What is being asked:
Search each line below for the word "binding" and list those that contain it.

.....

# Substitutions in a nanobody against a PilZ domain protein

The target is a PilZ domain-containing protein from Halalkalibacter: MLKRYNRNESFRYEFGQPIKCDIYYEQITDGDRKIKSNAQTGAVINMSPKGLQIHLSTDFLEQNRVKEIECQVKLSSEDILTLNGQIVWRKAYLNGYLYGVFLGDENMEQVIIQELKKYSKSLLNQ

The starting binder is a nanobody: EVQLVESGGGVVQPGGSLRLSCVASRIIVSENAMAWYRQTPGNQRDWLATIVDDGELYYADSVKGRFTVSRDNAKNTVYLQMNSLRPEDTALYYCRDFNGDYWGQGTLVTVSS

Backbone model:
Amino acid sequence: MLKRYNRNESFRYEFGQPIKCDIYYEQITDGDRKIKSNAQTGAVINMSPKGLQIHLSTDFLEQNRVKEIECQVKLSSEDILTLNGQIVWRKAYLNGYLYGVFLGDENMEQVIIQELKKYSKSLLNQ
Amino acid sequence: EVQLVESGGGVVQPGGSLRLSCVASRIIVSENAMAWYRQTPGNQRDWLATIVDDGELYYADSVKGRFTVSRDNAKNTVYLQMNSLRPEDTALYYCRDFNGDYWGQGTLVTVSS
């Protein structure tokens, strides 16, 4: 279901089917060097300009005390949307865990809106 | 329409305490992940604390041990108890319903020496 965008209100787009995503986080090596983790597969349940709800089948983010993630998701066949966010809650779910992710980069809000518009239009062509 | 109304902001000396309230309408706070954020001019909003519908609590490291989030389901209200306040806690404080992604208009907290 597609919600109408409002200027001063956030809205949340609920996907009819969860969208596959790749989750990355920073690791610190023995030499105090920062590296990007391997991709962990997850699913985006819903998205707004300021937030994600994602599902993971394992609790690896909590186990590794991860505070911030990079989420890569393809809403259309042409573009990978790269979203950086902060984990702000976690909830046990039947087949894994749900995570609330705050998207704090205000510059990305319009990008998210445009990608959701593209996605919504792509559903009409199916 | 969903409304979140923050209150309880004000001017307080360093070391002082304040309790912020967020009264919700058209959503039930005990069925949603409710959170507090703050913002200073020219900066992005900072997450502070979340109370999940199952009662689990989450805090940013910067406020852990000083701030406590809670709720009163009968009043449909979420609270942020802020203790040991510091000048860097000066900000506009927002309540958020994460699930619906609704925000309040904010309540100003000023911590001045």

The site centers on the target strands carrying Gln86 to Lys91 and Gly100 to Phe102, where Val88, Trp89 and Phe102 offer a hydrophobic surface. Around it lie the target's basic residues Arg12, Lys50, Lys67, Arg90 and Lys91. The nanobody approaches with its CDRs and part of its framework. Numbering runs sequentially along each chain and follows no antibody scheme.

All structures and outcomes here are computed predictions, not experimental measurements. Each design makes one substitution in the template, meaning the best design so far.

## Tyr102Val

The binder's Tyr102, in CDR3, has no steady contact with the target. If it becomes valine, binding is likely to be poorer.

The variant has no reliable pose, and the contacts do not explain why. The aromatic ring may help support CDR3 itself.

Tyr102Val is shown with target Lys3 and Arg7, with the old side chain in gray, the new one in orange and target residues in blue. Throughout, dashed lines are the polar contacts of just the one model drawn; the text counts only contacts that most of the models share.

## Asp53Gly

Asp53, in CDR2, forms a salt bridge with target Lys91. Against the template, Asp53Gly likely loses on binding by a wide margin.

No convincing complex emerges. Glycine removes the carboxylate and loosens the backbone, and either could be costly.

.....

Finished task:
The binder's Tyr102, in CDR3, has no steady contact with the target. If it becomes valine, binding is likely to be poorer.
Asp53, in CDR2, forms a salt bridge with target Lys91. Against the template, Asp53Gly likely loses on binding by a wide margin.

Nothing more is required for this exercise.